Recently published U.S. Centers for Disease Control and Prevention guidelines effectively address the epidemic of prescription opioids in the initial treatment of chronic pain. However, workers’ compensation insurers, claims managers, employers and beneficiaries may be scratching their heads about application of the guidelines to claimants with established long-term treatment regimens that often include potent narcotics.

“One claim at a time” is how Robert E. Todd, M.D., Principal of Liverpool, N.Y.-based Forensic Medical Associates, describes his holistic, individualized process of workers’ compensation claims mitigation and how the CDC guidelines can be applied advantageously.

Todd, a board-certified neurologist and licensed pharmacist with extensive experience in pain management, likened the individualized approach promoted by the CDC as a key tenet in opioid overuse management.

“The difficult part for insurers comes in customizing a claims review to the medical and pharmaceutical requirements of the individual beneficiary in a universe that prefers a more cookie-cutter type approach. In workers’ compensation claims, you need a consultant with a unique combination of skill sets,” said Todd.

Forensic Medical Associates’ triad of treat, taper and time has been a successful prescription for treating claimants aggressively, tapering medications to their individual circumstances and getting them back to work in the least amount of time.

Through his combined experience as both a practicing pharmacist and physician, Todd has competently managed therapeutic substitutions that provided equivalent treatment with comparable results reducing the opiate overload.

This holistic, one claim at a time approach, yields substantial savings for insurers, quicker back-to-work times for employers and better quality of life for claimants.

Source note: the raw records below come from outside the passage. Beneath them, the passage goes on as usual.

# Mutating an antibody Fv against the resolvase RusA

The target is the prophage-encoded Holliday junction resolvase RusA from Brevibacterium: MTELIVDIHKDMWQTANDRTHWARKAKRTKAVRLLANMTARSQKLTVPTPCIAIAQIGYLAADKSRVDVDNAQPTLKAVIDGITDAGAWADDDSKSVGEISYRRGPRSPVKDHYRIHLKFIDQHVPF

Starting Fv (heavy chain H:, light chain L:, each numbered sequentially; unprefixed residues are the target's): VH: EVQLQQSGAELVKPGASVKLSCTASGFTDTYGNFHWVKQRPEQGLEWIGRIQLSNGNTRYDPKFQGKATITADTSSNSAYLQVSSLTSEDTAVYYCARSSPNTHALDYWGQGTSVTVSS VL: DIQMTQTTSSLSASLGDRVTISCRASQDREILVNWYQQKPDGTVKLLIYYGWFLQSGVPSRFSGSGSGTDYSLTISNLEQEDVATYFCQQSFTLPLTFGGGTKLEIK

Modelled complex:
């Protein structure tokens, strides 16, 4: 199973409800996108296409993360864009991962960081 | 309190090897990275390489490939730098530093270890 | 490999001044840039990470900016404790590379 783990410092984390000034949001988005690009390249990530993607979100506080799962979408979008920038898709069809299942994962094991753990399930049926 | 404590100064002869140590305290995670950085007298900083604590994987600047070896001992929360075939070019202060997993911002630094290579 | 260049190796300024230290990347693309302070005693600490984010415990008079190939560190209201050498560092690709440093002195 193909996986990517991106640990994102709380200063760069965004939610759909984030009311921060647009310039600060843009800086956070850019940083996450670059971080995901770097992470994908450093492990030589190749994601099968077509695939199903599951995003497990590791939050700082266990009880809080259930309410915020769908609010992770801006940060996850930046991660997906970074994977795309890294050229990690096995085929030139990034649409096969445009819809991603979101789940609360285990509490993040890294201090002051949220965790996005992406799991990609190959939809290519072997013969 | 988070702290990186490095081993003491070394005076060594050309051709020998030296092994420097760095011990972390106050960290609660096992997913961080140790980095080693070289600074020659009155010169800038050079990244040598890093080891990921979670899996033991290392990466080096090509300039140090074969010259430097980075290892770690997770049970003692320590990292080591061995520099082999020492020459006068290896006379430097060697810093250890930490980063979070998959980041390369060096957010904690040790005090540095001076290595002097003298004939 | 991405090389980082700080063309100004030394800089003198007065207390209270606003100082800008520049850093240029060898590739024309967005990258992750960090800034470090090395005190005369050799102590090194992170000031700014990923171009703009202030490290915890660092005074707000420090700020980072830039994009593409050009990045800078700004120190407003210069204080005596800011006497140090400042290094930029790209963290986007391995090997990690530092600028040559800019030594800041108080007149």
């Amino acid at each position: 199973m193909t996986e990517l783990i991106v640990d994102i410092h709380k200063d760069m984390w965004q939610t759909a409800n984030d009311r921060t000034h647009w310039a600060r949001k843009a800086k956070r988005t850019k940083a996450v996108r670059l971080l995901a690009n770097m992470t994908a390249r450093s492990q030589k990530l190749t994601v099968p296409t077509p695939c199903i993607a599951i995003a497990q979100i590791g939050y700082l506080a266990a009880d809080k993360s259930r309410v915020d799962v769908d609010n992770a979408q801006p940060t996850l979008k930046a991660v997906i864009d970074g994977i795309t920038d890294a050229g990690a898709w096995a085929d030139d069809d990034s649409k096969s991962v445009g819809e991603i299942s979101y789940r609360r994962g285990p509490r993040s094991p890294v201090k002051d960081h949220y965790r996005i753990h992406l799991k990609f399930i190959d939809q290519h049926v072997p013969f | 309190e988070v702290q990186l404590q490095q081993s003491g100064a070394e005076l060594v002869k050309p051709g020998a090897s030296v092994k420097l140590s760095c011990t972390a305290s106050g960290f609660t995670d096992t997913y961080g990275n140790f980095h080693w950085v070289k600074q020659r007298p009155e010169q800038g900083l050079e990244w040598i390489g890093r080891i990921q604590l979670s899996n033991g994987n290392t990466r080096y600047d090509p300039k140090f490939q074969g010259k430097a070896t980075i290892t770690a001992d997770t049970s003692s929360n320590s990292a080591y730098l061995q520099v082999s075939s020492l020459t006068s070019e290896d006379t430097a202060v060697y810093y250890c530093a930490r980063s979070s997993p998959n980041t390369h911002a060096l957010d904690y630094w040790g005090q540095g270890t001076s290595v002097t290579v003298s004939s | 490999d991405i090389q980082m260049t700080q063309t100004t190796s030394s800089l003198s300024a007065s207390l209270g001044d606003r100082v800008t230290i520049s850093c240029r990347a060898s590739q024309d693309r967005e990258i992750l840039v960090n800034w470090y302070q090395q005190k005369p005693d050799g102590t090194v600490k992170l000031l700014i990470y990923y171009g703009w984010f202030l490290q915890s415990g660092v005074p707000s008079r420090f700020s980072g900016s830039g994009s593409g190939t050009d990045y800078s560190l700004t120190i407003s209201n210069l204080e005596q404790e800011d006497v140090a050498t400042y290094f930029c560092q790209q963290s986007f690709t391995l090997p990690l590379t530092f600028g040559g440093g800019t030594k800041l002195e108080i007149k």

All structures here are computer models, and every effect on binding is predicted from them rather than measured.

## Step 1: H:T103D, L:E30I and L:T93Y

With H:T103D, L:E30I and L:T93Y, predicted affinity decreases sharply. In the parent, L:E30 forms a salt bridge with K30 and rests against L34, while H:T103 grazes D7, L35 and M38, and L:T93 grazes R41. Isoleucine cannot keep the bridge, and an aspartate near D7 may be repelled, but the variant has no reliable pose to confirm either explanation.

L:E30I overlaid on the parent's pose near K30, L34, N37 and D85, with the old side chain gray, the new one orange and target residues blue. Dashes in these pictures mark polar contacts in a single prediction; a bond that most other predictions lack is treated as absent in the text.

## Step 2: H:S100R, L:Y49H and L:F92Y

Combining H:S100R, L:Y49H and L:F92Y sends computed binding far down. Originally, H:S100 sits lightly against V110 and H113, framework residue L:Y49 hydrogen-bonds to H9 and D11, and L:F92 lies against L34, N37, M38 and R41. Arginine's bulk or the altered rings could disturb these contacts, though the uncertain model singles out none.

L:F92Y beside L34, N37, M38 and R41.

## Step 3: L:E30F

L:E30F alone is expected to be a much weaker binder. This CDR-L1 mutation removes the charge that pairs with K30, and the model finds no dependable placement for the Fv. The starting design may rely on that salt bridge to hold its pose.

Todd does not dispute the alarming opioid abuse statistics unveiled in this week’s Morbidity and Mortality Weekly Report, which published the CDC recommendations. “It is obviously a giant step in the right direction,” he said.

“The report is very forward thinking,” Todd concluded. “Unfortunately this sweeping reform ignores the present and will not change the immediate staggering problem of opioid overuse in workers’ compensation.”